**SOURCE RECORDS**

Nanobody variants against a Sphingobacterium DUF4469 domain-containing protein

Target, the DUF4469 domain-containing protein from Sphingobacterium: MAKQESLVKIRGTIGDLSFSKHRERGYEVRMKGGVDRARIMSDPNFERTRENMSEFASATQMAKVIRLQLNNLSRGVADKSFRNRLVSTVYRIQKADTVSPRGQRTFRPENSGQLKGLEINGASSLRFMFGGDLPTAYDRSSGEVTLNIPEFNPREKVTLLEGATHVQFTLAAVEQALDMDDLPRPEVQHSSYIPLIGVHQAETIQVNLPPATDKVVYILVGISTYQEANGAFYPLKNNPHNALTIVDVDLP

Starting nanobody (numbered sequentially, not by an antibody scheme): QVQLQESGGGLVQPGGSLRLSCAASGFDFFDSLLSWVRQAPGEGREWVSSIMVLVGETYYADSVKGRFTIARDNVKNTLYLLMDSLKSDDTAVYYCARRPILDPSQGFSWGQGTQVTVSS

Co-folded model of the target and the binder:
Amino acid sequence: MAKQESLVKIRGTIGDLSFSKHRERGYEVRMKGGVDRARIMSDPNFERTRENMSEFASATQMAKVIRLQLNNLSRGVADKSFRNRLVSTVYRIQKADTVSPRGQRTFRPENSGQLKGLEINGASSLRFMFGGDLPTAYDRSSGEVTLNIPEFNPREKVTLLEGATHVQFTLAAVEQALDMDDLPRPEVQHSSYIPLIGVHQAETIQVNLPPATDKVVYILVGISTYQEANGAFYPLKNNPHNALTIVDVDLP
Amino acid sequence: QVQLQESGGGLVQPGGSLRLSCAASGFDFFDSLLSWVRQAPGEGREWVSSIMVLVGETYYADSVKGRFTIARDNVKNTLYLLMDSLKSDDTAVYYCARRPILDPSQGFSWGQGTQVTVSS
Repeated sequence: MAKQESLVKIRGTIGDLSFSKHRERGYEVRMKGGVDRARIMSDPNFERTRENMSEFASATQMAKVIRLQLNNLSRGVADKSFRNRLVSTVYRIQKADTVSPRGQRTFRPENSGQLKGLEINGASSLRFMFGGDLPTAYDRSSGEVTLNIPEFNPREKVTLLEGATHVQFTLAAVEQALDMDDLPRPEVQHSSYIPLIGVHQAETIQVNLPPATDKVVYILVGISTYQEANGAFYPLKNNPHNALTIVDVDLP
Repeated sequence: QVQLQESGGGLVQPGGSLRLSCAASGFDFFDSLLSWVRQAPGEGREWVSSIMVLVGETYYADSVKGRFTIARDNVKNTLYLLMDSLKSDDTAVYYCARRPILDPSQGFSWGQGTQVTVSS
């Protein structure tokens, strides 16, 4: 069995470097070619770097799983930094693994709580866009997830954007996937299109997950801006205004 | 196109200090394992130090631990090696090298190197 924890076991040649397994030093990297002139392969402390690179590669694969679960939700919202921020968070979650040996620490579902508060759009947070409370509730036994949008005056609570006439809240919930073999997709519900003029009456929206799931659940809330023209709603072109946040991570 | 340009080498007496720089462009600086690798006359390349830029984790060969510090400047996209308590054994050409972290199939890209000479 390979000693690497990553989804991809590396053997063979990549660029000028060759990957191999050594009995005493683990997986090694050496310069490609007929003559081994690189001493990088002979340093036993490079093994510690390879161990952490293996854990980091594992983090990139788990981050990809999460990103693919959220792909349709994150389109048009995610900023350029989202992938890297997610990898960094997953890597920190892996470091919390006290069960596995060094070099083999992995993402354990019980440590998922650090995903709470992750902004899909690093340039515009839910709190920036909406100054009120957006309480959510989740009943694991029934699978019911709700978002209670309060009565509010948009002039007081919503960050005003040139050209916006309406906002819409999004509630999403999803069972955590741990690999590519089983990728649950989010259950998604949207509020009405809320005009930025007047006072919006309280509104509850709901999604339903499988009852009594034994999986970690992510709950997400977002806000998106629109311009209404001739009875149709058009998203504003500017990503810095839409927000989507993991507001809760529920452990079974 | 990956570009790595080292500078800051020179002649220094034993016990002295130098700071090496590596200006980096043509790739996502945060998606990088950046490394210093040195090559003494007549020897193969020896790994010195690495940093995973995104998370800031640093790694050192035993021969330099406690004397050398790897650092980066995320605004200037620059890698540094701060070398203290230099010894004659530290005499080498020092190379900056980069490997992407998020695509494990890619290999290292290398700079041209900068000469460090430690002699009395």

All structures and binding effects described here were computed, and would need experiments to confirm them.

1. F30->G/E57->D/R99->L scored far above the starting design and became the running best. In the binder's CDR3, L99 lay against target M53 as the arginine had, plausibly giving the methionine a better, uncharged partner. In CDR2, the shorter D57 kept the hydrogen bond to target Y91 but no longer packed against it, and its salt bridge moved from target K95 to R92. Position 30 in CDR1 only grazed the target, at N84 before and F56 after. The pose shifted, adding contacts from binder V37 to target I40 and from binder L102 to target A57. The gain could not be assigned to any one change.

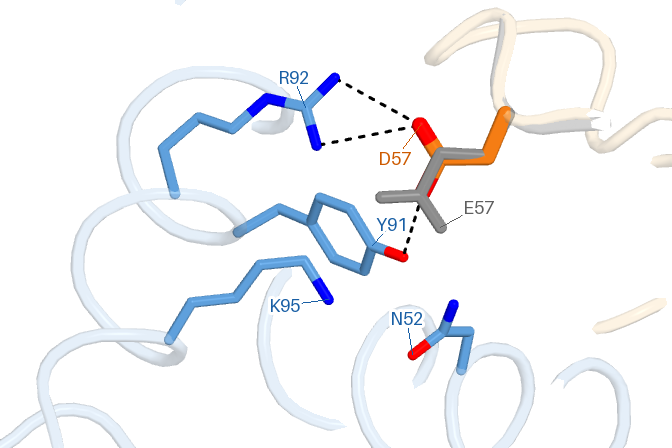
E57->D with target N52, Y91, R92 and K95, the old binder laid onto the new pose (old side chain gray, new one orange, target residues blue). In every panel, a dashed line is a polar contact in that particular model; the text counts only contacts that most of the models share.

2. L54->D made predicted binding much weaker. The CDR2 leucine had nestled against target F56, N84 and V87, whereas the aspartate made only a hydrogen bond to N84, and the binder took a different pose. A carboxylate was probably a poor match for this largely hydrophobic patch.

**PROBLEM DESCRIPTION**
Return exactly the opening lines of the listing above, ending with the line that has "Co-folded model of".

**RESPONSE**
Nanobody variants against a Sphingobacterium DUF4469 domain-containing protein

Target, the DUF4469 domain-containing protein from Sphingobacterium: MAKQESLVKIRGTIGDLSFSKHRERGYEVRMKGGVDRARIMSDPNFERTRENMSEFASATQMAKVIRLQLNNLSRGVADKSFRNRLVSTVYRIQKADTVSPRGQRTFRPENSGQLKGLEINGASSLRFMFGGDLPTAYDRSSGEVTLNIPEFNPREKVTLLEGATHVQFTLAAVEQALDMDDLPRPEVQHSSYIPLIGVHQAETIQVNLPPATDKVVYILVGISTYQEANGAFYPLKNNPHNALTIVDVDLP

Starting nanobody (numbered sequentially, not by an antibody scheme): QVQLQESGGGLVQPGGSLRLSCAASGFDFFDSLLSWVRQAPGEGREWVSSIMVLVGETYYADSVKGRFTIARDNVKNTLYLLMDSLKSDDTAVYYCARRPILDPSQGFSWGQGTQVTVSS

Co-folded model of the target and the binder:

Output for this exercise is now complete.